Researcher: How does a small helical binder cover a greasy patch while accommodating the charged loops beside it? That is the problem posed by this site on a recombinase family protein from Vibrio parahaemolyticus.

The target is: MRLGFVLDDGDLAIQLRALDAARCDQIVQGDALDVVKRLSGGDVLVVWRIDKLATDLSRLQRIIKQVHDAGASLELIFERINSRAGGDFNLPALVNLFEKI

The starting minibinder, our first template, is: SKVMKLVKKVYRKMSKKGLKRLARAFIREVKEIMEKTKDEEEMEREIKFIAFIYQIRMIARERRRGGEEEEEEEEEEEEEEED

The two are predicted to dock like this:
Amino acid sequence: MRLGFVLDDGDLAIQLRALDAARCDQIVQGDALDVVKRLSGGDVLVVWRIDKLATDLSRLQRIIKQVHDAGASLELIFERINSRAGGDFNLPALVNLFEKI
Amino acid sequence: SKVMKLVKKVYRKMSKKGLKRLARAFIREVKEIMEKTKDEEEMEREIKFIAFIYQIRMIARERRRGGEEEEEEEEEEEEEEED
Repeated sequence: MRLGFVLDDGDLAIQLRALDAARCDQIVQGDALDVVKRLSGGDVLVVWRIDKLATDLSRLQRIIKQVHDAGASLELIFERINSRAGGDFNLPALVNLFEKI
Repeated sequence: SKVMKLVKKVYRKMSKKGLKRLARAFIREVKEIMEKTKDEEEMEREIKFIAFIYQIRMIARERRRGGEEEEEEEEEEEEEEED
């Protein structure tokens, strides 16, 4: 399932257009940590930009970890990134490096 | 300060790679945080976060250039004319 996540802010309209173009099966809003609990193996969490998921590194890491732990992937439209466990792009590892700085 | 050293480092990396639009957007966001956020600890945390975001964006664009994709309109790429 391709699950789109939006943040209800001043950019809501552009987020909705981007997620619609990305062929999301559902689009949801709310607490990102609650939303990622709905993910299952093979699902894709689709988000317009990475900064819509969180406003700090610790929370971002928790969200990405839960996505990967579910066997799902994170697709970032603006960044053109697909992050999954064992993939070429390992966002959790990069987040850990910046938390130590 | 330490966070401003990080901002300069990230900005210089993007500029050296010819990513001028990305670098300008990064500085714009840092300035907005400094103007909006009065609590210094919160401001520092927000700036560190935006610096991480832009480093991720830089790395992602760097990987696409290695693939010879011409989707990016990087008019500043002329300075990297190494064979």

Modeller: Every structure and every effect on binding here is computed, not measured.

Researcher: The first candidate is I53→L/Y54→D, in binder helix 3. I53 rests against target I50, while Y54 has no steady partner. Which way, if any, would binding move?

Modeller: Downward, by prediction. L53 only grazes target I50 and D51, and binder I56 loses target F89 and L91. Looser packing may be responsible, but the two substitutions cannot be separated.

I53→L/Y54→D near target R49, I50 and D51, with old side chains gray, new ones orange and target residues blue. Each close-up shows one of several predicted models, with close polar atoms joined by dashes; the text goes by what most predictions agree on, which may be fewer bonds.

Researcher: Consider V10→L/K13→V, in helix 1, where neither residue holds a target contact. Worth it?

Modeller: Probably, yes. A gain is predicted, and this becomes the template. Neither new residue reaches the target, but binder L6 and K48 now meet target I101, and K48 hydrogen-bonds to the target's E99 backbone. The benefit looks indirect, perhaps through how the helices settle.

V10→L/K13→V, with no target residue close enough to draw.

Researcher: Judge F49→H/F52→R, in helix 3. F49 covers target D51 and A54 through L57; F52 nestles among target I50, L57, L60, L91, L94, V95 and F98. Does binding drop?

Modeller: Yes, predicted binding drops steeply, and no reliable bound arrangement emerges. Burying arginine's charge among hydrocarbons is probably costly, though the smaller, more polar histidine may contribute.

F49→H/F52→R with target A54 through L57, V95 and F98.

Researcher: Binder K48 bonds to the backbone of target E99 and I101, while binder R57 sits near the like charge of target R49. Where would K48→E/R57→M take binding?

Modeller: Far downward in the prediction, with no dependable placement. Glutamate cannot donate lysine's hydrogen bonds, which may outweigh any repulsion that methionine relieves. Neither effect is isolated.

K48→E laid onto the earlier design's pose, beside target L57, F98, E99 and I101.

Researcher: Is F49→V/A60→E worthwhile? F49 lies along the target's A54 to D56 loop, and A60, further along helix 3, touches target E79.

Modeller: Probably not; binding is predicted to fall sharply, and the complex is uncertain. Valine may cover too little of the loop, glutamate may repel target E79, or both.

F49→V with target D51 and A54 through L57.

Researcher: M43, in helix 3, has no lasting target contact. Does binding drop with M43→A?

TO DO: Output the full set of entries exactly as they were given.

WRITTEN ANSWER:
Researcher: How does a small helical binder cover a greasy patch while accommodating the charged loops beside it? That is the problem posed by this site on a recombinase family protein from Vibrio parahaemolyticus.

The target is: MRLGFVLDDGDLAIQLRALDAARCDQIVQGDALDVVKRLSGGDVLVVWRIDKLATDLSRLQRIIKQVHDAGASLELIFERINSRAGGDFNLPALVNLFEKI

The starting minibinder, our first template, is: SKVMKLVKKVYRKMSKKGLKRLARAFIREVKEIMEKTKDEEEMEREIKFIAFIYQIRMIARERRRGGEEEEEEEEEEEEEEED

The two are predicted to dock like this:
Amino acid sequence: MRLGFVLDDGDLAIQLRALDAARCDQIVQGDALDVVKRLSGGDVLVVWRIDKLATDLSRLQRIIKQVHDAGASLELIFERINSRAGGDFNLPALVNLFEKI
Amino acid sequence: SKVMKLVKKVYRKMSKKGLKRLARAFIREVKEIMEKTKDEEEMEREIKFIAFIYQIRMIARERRRGGEEEEEEEEEEEEEEED
Repeated sequence: MRLGFVLDDGDLAIQLRALDAARCDQIVQGDALDVVKRLSGGDVLVVWRIDKLATDLSRLQRIIKQVHDAGASLELIFERINSRAGGDFNLPALVNLFEKI
Repeated sequence: SKVMKLVKKVYRKMSKKGLKRLARAFIREVKEIMEKTKDEEEMEREIKFIAFIYQIRMIARERRRGGEEEEEEEEEEEEEEED
């Protein structure tokens, strides 16, 4: 399932257009940590930009970890990134490096 | 300060790679945080976060250039004319 996540802010309209173009099966809003609990193996969490998921590194890491732990992937439209466990792009590892700085 | 050293480092990396639009957007966001956020600890945390975001964006664009994709309109790429 391709699950789109939006943040209800001043950019809501552009987020909705981007997620619609990305062929999301559902689009949801709310607490990102609650939303990622709905993910299952093979699902894709689709988000317009990475900064819509969180406003700090610790929370971002928790969200990405839960996505990967579910066997799902994170697709970032603006960044053109697909992050999954064992993939070429390992966002959790990069987040850990910046938390130590 | 330490966070401003990080901002300069990230900005210089993007500029050296010819990513001028990305670098300008990064500085714009840092300035907005400094103007909006009065609590210094919160401001520092927000700036560190935006610096991480832009480093991720830089790395992602760097990987696409290695693939010879011409989707990016990087008019500043002329300075990297190494064979």

Modeller: Every structure and every effect on binding here is computed, not measured.

Researcher: The first candidate is I53→L/Y54→D, in binder helix 3. I53 rests against target I50, while Y54 has no steady partner. Which way, if any, would binding move?

Modeller: Downward, by prediction. L53 only grazes target I50 and D51, and binder I56 loses target F89 and L91. Looser packing may be responsible, but the two substitutions cannot be separated.

I53→L/Y54→D near target R49, I50 and D51, with old side chains gray, new ones orange and target residues blue. Each close-up shows one of several predicted models, with close polar atoms joined by dashes; the text goes by what most predictions agree on, which may be fewer bonds.

Researcher: Consider V10→L/K13→V, in helix 1, where neither residue holds a target contact. Worth it?

Modeller: Probably, yes. A gain is predicted, and this becomes the template. Neither new residue reaches the target, but binder L6 and K48 now meet target I101, and K48 hydrogen-bonds to the target's E99 backbone. The benefit looks indirect, perhaps through how the helices settle.

V10→L/K13→V, with no target residue close enough to draw.

Researcher: Judge F49→H/F52→R, in helix 3. F49 covers target D51 and A54 through L57; F52 nestles among target I50, L57, L60, L91, L94, V95 and F98. Does binding drop?

Modeller: Yes, predicted binding drops steeply, and no reliable bound arrangement emerges. Burying arginine's charge among hydrocarbons is probably costly, though the smaller, more polar histidine may contribute.

F49→H/F52→R with target A54 through L57, V95 and F98.

Researcher: Binder K48 bonds to the backbone of target E99 and I101, while binder R57 sits near the like charge of target R49. Where would K48→E/R57→M take binding?

Modeller: Far downward in the prediction, with no dependable placement. Glutamate cannot donate lysine's hydrogen bonds, which may outweigh any repulsion that methionine relieves. Neither effect is isolated.

K48→E laid onto the earlier design's pose, beside target L57, F98, E99 and I101.

Researcher: Is F49→V/A60→E worthwhile? F49 lies along the target's A54 to D56 loop, and A60, further along helix 3, touches target E79.

Modeller: Probably not; binding is predicted to fall sharply, and the complex is uncertain. Valine may cover too little of the loop, glutamate may repel target E79, or both.

F49→V with target D51 and A54 through L57.

Researcher: M43, in helix 3, has no lasting target contact. Does binding drop with M43→A?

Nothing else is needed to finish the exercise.